EXTRACTED RECORDS:
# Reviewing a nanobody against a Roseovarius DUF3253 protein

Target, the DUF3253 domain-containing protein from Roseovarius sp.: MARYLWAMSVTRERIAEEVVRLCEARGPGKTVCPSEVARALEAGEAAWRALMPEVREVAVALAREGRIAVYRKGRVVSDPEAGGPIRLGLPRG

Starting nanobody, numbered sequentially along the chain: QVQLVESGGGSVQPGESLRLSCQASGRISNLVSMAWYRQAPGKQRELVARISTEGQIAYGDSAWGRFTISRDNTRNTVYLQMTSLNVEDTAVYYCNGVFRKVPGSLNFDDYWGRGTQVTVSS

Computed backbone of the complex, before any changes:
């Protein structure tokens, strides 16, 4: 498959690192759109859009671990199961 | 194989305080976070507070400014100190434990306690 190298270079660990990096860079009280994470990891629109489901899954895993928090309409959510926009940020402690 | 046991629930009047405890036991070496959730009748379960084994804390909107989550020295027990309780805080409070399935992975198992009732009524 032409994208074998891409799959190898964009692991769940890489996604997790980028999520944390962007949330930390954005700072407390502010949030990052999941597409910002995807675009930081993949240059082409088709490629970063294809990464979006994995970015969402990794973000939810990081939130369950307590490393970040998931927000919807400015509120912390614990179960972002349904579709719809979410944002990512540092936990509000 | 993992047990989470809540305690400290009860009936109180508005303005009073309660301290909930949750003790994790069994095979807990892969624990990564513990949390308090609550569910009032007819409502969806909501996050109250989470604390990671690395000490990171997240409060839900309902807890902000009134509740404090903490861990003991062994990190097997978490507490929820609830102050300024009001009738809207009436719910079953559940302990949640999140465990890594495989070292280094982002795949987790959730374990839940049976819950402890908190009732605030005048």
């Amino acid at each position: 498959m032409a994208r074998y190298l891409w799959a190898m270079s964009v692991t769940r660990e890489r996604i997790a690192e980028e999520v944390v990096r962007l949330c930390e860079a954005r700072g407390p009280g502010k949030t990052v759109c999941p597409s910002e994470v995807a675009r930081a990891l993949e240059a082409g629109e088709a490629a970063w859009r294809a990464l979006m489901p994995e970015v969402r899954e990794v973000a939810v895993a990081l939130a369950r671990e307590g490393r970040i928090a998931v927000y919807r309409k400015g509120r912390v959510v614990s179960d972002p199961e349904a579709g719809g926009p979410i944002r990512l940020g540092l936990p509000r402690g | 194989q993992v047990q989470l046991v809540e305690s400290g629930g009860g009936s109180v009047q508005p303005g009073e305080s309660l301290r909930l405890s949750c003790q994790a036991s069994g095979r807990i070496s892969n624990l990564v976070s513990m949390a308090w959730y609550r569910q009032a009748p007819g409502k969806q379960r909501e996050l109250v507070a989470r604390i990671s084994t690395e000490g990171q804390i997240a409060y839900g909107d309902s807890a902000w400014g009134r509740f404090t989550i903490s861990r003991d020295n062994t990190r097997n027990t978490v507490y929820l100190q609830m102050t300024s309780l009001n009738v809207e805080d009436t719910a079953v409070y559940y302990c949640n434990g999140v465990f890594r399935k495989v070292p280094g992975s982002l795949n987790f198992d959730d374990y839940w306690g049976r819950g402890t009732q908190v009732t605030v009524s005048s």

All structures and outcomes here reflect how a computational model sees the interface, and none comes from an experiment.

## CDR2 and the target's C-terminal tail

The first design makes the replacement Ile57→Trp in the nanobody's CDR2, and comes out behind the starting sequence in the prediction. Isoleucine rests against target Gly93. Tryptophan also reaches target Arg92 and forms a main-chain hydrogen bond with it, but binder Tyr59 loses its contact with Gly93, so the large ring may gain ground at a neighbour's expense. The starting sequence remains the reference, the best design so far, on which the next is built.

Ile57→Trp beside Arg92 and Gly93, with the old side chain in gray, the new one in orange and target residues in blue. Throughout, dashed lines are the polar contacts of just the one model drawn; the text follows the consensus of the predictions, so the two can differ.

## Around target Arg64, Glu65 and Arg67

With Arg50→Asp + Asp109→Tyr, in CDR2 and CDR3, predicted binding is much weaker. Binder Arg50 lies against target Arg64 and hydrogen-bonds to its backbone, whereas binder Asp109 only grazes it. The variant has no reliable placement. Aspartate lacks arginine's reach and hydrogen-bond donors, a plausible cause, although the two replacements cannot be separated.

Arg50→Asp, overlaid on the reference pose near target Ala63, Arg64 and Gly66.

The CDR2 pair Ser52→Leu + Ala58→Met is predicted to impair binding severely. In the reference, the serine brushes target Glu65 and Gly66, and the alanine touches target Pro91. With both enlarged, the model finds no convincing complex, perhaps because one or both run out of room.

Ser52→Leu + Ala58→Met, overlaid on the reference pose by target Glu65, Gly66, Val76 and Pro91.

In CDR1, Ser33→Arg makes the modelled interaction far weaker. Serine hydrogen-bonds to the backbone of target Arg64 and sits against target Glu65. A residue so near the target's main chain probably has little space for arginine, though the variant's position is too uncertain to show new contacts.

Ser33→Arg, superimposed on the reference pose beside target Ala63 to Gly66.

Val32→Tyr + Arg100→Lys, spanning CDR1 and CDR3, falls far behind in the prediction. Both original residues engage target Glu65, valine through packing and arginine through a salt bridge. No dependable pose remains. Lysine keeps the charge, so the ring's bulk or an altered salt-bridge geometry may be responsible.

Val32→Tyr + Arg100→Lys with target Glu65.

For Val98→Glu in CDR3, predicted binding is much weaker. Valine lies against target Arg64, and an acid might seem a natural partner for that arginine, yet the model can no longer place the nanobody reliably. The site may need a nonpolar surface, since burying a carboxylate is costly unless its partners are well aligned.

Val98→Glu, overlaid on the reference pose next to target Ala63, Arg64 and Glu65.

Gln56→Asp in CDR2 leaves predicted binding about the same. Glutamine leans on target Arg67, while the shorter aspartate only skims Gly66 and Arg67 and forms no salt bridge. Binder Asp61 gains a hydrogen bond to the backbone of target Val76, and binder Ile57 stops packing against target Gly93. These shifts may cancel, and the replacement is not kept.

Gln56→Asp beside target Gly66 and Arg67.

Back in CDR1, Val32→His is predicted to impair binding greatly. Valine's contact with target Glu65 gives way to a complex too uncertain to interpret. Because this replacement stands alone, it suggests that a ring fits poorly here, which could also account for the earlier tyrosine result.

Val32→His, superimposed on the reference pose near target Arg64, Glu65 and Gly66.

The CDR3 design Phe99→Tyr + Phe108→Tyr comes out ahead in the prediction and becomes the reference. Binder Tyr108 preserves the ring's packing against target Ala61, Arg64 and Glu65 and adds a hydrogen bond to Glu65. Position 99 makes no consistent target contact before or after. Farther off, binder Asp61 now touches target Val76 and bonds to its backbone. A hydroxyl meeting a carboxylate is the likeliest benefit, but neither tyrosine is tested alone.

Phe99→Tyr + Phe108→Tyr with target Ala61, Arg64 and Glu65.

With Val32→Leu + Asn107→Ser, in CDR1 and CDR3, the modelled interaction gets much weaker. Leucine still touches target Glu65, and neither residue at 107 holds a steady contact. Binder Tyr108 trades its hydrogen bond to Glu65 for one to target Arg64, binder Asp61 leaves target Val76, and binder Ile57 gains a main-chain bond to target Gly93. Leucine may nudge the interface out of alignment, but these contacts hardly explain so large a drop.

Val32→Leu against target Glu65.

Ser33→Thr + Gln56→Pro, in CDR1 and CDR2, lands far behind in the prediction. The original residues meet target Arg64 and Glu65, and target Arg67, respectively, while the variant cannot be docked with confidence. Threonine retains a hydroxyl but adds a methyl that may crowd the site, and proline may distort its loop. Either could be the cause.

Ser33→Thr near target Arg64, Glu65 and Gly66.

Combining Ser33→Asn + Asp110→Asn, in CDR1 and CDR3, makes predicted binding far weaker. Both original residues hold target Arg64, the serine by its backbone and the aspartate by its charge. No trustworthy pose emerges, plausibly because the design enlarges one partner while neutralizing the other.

WORK TO COMPLETE:
Go through the listing above and return each line where the word "superimposed" occurs.

SOLUTION:
Ser33→Arg, superimposed on the reference pose beside target Ala63 to Gly66.
Val32→His, superimposed on the reference pose near target Arg64, Glu65 and Gly66.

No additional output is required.